* [WHAT IS BEING ASKED]:
In the entries below, find the string "MSKYISTVRFLVKDGAGDEFVARHEANFHVAEVAQSFIVKTGERTFAFVAIFDSEQRLIDARPKMIASLDSVRDLLEEISPELGVTDPASGPIVFER" and return each line holding it.

START DATA SHOWN

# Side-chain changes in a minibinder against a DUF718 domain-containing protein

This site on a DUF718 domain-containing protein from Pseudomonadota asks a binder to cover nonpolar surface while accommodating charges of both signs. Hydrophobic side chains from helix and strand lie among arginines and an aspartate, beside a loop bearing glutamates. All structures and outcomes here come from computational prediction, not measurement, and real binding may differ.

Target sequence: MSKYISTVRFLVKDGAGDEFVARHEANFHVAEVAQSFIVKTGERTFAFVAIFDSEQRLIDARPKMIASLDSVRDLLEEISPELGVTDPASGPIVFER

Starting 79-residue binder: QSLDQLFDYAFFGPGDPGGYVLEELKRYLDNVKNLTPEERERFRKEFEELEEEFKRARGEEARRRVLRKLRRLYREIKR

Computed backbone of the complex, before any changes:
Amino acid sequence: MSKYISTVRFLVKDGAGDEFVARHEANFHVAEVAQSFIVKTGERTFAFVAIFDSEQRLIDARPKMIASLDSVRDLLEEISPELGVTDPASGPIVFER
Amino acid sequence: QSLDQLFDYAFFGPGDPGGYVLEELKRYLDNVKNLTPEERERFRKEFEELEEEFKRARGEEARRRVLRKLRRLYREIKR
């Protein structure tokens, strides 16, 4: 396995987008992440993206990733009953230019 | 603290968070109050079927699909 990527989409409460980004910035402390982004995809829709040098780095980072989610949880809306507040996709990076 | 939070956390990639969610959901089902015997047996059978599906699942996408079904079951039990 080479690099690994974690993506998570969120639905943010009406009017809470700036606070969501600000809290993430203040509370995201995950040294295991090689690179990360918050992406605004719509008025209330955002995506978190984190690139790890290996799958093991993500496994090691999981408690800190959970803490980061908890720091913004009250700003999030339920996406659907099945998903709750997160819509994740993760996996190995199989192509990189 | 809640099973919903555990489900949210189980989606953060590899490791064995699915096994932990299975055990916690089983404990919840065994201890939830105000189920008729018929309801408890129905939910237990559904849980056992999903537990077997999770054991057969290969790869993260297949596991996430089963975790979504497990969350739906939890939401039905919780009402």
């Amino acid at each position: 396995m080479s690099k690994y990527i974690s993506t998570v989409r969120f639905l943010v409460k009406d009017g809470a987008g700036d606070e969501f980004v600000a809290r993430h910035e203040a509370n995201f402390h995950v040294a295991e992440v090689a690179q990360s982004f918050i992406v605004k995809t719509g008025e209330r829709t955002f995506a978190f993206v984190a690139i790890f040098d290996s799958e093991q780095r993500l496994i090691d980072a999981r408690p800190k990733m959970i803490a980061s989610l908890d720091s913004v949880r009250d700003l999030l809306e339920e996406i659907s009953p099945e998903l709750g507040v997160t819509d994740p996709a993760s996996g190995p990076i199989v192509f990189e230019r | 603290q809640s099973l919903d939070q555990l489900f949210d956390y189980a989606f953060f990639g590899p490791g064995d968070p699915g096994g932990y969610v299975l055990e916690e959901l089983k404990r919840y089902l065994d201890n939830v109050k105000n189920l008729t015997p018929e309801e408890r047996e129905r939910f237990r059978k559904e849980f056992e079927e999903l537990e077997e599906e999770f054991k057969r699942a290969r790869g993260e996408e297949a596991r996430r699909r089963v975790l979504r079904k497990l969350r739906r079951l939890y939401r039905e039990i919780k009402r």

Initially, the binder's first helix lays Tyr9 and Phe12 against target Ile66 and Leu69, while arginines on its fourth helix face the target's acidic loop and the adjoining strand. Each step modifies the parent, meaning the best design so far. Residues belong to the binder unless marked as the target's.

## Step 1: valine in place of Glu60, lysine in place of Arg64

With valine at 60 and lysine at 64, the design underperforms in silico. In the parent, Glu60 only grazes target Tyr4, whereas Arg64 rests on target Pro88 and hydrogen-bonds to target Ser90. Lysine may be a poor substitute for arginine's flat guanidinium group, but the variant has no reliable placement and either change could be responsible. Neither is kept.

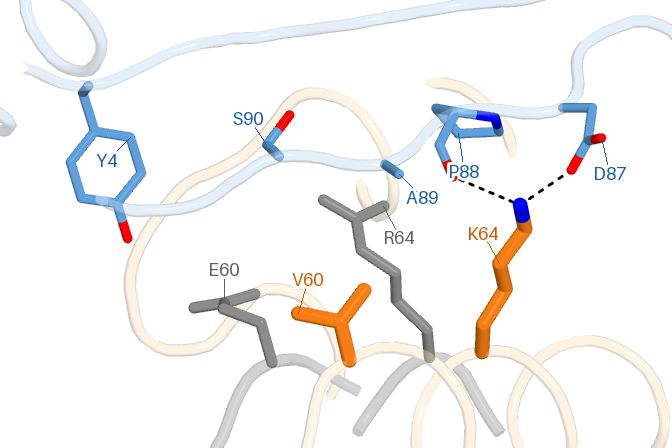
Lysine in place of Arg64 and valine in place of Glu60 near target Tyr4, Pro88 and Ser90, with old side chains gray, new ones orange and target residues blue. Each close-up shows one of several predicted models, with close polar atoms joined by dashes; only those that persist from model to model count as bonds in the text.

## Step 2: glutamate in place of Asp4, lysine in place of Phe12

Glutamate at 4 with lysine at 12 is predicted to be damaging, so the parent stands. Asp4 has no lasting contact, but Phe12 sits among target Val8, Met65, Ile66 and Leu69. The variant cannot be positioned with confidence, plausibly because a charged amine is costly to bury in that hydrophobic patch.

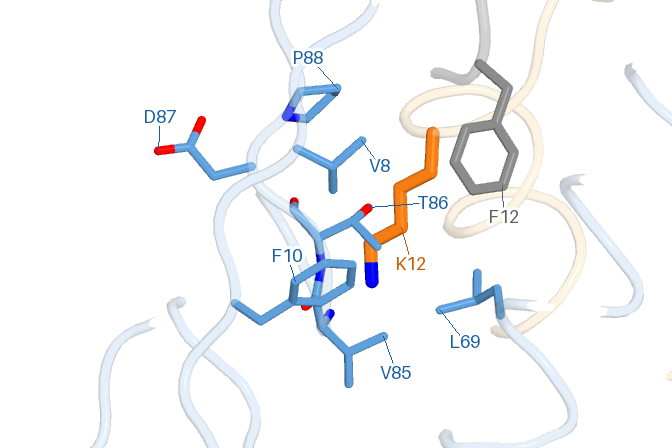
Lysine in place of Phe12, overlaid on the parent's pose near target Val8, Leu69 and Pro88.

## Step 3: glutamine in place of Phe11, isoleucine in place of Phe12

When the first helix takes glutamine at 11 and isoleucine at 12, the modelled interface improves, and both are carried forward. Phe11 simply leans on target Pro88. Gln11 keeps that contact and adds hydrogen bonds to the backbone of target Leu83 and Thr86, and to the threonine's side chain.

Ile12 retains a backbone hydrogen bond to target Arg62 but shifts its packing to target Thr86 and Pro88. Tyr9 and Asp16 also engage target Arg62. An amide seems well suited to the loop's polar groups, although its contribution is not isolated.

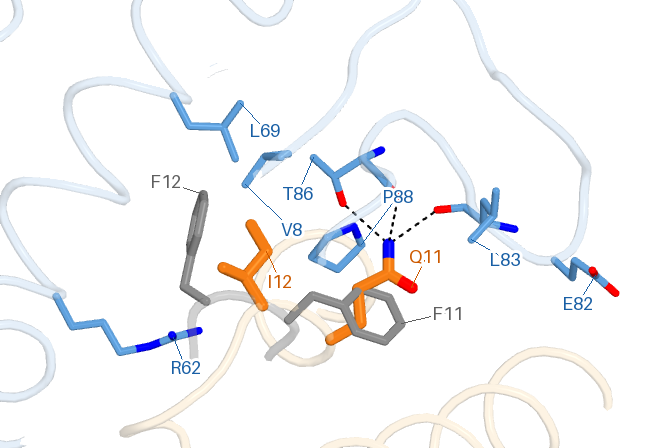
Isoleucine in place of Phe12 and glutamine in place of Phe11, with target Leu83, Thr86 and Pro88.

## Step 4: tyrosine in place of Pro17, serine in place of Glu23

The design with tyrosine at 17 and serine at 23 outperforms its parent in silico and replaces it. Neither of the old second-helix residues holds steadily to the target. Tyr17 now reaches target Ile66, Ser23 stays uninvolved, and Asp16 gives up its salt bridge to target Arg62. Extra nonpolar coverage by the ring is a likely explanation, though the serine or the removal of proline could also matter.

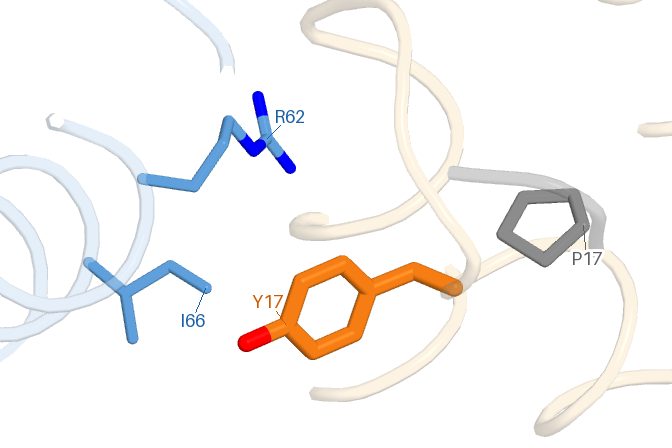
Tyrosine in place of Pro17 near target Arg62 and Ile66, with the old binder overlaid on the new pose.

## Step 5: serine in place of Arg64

END DATA SHOWN

* [EXERCISE RESULT]:
Target sequence: MSKYISTVRFLVKDGAGDEFVARHEANFHVAEVAQSFIVKTGERTFAFVAIFDSEQRLIDARPKMIASLDSVRDLLEEISPELGVTDPASGPIVFER
Amino acid sequence: MSKYISTVRFLVKDGAGDEFVARHEANFHVAEVAQSFIVKTGERTFAFVAIFDSEQRLIDARPKMIASLDSVRDLLEEISPELGVTDPASGPIVFER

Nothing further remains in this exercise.